Erreur = bruit² + biais²
Comme l’explique au magazine Philomag le juriste Cass R. Sunstein, co-auteur du livre “Noise”: « Le bruit peut être défini comme une variable indésirable dans les décisions. C’est le facteur de hasard qui affecte les processus de jugement. À cause du bruit, des jugements sur les mêmes faits en viennent à différer – alors que nous souhaiterions qu’ils coïncident. Le bruit se distingue ainsi du biais cognitif (ou de la distorsion cognitive). Là où les distorsions cognitives marquent un écart systématique par rapport à la moyenne, le bruit désigne une fluctuation aléatoire indésirable autour de cette moyenne. Prenons un exemple. Imaginons une balance qui surestime, tout au long de la semaine, votre poids : cette balance est biaisée. Les résultats qu’elle donne sont systématiquement incorrects, mais incorrects de manière constante. Imaginons maintenant une autre balance qui donne un poids tantôt surestimé, tantôt sous-estimé. Nous avons ici affaire à une balance « bruyante » : une balance qui produit des résultats aléatoires, qui produit du « bruit ». »
Plus précisément, l’erreur humaine est la résultante (ou l’addition) du biais et du bruit. Erreur = bruit² + biais² Et si vous souhaitez corriger ou minimiser les erreurs de jugements, alors sachez qu’il est tout aussi important de s’attaquer aux biais et aux bruits.
Tapage décisionnel : faîtes moins de bruit
Comment prendre conscience de la part du bruit comme source d’erreur dans vos prises de décisions ?
La réponse est simple et complexe: il suffit de mesurer le bruit en procédant à un audit. Concrètement un audit s’effectue en présentant un même problème à des professionnels qui devraient, selon toute logique, fournir des jugements identiques ou, du moins, proches.

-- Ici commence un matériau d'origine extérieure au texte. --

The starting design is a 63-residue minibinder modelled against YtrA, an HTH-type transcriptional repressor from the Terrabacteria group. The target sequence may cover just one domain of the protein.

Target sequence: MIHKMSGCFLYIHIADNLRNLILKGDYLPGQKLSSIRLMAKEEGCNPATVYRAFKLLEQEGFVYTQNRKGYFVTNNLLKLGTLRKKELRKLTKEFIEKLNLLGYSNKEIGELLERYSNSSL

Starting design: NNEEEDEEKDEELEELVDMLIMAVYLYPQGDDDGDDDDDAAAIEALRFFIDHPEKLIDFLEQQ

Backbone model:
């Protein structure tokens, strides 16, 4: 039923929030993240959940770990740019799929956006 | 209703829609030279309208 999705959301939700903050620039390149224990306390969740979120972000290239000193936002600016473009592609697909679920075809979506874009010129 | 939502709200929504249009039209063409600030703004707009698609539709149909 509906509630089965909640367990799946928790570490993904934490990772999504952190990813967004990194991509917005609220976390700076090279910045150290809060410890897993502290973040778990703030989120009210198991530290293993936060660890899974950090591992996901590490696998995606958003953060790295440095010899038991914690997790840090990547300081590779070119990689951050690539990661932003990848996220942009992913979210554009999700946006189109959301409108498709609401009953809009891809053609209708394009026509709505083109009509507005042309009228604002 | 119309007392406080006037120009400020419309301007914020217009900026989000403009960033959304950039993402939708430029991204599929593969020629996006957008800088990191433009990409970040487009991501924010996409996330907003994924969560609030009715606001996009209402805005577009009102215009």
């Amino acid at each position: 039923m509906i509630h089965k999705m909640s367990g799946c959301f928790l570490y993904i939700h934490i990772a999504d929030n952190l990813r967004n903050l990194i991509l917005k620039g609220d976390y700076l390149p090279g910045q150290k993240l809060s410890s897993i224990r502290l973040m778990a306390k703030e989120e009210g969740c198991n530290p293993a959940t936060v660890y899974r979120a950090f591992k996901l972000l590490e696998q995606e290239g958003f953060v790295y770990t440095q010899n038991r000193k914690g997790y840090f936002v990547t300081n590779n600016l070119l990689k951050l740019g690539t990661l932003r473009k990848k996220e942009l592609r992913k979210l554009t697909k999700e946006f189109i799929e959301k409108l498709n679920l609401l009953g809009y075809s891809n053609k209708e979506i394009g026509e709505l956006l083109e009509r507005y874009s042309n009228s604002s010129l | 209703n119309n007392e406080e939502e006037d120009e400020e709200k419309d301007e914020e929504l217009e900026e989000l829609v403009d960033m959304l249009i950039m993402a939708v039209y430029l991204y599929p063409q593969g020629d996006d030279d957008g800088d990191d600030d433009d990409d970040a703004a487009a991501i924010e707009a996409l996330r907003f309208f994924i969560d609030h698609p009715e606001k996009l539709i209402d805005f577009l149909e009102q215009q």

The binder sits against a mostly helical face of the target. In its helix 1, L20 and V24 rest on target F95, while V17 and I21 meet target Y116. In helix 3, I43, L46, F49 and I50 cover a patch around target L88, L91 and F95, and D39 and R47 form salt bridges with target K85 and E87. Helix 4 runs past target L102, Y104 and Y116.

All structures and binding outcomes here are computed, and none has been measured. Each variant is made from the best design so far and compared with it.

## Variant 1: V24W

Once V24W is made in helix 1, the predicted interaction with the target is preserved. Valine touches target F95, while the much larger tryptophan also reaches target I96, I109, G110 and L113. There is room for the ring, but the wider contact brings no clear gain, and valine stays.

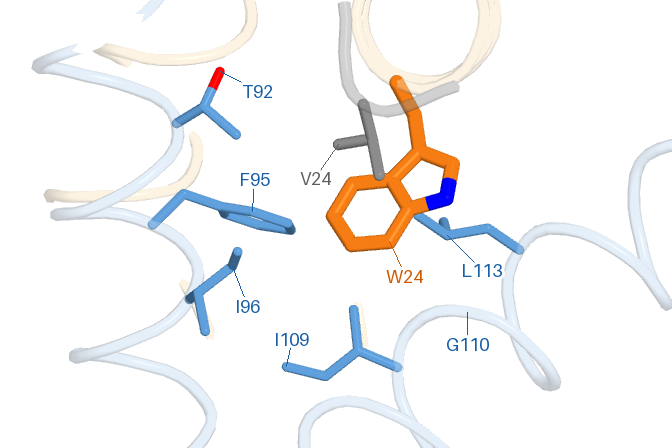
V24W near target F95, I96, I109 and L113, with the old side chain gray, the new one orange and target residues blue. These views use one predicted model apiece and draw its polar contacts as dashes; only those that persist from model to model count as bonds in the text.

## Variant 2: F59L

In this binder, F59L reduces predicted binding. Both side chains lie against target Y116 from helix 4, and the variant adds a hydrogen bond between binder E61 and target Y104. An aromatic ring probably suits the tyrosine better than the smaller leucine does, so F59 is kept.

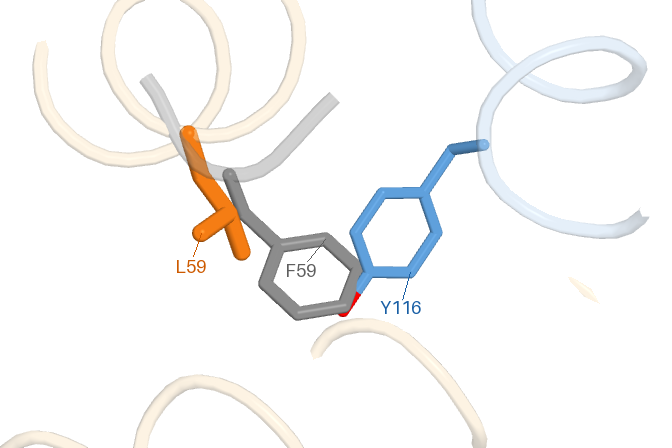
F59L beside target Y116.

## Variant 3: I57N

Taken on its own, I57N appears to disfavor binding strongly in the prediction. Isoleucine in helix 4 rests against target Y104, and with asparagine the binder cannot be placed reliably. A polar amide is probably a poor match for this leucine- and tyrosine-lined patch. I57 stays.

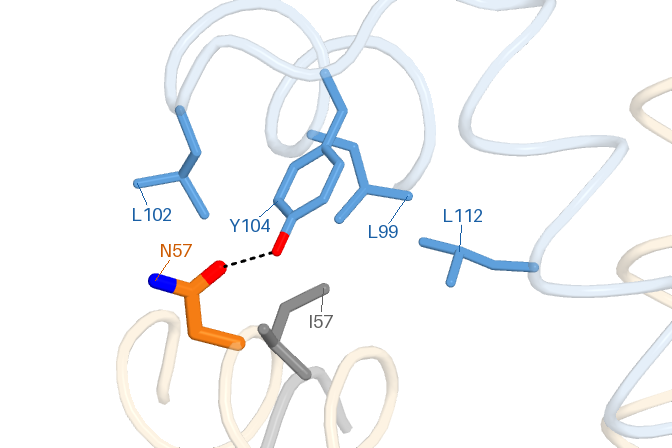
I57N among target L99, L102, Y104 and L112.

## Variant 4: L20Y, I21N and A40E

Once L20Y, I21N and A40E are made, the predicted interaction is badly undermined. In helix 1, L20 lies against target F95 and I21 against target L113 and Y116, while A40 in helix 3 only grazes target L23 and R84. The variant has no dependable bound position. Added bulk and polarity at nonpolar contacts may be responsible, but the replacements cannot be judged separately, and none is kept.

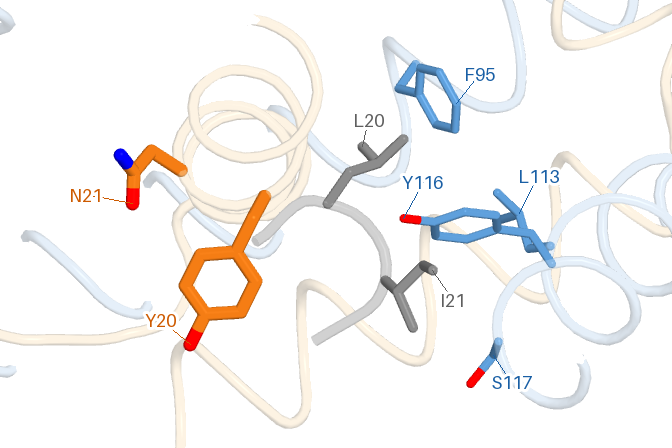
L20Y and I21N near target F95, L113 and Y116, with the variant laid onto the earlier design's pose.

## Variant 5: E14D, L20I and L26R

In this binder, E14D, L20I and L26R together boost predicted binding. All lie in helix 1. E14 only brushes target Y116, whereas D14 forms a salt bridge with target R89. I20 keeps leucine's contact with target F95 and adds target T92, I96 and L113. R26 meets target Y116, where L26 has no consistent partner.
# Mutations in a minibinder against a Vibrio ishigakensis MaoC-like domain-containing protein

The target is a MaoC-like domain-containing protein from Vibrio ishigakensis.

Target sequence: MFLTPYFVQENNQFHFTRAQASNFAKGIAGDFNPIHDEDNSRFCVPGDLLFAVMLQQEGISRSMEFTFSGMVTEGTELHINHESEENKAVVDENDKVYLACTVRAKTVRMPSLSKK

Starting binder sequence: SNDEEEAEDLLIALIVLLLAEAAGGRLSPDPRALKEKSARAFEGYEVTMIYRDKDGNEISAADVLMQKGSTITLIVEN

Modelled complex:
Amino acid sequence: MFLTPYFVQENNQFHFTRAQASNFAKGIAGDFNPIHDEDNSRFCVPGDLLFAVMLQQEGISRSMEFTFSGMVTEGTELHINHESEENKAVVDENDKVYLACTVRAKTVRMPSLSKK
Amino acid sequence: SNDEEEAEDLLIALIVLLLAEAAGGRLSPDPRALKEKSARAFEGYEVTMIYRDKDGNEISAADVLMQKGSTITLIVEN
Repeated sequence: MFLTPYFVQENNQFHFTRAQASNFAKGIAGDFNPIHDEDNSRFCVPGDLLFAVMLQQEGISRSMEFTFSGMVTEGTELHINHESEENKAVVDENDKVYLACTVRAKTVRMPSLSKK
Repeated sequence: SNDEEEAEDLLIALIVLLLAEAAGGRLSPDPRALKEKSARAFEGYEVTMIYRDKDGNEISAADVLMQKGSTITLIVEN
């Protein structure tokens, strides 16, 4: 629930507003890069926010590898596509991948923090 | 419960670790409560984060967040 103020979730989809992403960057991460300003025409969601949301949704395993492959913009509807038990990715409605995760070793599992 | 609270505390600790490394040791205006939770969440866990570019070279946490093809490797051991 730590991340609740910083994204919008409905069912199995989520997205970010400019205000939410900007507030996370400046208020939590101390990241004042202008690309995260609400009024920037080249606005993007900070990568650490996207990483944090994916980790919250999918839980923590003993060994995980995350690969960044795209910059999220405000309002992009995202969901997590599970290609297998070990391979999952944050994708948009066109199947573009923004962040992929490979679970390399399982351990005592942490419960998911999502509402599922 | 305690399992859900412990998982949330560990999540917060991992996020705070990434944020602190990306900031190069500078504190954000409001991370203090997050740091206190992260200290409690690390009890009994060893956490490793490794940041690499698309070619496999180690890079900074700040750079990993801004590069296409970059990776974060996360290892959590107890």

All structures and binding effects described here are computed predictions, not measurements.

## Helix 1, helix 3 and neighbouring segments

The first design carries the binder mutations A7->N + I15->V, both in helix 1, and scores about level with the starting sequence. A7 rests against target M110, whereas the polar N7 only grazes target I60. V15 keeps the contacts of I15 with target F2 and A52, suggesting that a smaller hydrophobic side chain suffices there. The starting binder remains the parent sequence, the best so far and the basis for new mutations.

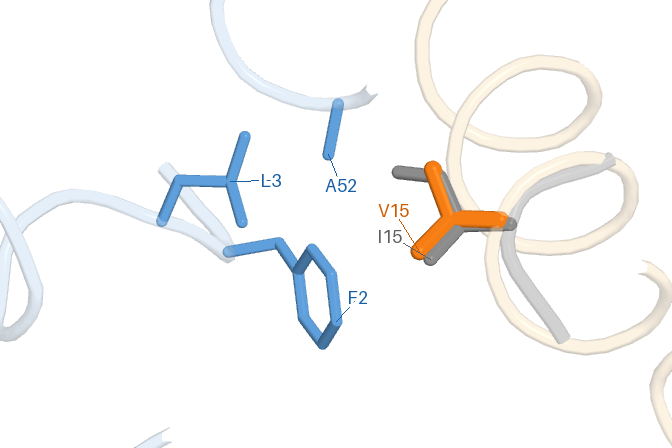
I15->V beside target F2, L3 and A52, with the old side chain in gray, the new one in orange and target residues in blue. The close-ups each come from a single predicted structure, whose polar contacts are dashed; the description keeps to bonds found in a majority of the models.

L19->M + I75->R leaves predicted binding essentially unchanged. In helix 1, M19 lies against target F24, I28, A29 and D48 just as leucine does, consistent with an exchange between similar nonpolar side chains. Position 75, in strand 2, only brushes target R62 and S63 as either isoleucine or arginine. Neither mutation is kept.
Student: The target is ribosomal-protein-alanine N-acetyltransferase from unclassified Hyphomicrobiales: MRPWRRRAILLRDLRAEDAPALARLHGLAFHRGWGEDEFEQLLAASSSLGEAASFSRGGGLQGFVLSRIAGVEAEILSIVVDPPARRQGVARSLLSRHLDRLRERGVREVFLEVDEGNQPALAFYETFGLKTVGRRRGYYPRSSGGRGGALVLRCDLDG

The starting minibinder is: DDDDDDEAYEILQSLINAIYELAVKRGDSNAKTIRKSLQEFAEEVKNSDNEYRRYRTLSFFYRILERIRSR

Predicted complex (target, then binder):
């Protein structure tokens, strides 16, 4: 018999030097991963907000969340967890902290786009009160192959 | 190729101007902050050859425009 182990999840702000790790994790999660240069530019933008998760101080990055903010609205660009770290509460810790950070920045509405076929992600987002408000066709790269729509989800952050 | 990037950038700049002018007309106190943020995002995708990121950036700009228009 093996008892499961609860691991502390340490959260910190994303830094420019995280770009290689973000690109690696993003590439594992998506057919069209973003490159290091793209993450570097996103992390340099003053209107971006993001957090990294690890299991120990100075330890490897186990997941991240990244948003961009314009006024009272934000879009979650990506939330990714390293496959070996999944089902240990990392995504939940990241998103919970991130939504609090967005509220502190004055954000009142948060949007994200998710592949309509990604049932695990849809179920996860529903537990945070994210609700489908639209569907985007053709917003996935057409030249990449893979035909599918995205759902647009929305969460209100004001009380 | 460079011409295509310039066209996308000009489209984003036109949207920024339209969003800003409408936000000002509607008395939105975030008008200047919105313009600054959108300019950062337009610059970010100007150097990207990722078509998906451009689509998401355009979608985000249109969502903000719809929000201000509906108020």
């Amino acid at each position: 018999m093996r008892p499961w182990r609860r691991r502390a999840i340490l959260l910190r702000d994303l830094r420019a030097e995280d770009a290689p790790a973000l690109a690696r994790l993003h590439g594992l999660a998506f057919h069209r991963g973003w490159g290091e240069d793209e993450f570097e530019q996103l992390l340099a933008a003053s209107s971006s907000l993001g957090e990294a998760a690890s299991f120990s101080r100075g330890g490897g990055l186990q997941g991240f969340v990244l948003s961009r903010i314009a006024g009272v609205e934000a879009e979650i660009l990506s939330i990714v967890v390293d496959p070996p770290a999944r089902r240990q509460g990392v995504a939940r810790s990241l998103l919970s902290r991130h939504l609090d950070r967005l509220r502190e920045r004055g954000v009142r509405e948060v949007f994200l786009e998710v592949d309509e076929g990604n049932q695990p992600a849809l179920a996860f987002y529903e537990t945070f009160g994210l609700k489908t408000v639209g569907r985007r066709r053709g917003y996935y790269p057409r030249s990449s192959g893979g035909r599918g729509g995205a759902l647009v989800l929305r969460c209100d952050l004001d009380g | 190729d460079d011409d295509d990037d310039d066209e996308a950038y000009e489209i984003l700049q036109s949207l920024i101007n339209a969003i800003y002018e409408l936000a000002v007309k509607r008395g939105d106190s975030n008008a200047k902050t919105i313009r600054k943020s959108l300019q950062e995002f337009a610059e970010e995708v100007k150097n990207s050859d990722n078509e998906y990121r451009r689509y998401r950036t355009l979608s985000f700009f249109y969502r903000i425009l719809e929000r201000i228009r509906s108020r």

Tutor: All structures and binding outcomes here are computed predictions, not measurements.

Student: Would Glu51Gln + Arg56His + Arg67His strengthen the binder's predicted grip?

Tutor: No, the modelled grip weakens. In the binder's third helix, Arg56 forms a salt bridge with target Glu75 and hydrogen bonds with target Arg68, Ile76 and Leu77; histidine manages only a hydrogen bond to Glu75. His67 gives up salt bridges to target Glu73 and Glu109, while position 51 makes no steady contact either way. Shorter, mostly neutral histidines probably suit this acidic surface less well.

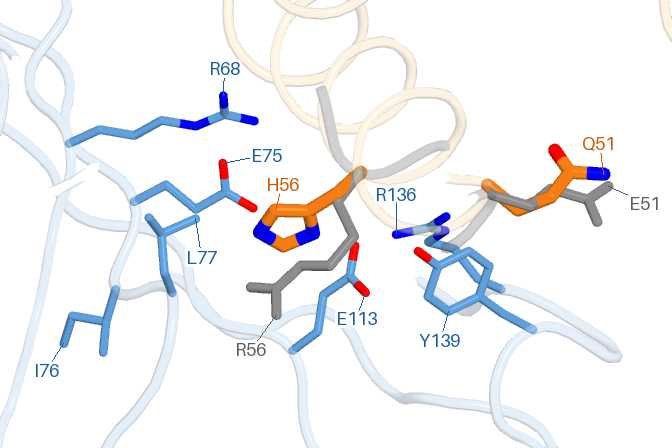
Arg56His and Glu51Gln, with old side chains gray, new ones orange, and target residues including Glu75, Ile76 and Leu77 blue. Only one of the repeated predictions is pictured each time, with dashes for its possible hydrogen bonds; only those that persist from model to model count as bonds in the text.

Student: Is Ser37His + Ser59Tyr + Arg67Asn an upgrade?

Une fois l’audit effectué et que la prépondérance du bruit dans l’erreur est conscientisée, une solution de réduction du bruit est d’adopter une bonne hygiène de la décision – c’est-à-dire adopter des processus de décision structurés, qui cadre, qui discipline le preneur de décision afin de le rendre moins sensible au bruit.
Vous n’êtes pas à l’abri de commettre une bonne décision
L’erreur est humaine, la persévérance est diabolique. Même s’il n’y a pas de recette miracle pour contrer le bruit, il existe des gardes fous. Ayez en tête que le bruit existe et qu’il est certainement plus considérable que vous ne le pensez. Ayez en en tête que vous pouvez le réduire en vous disciplinant, en disciplinant vos prises de décisions.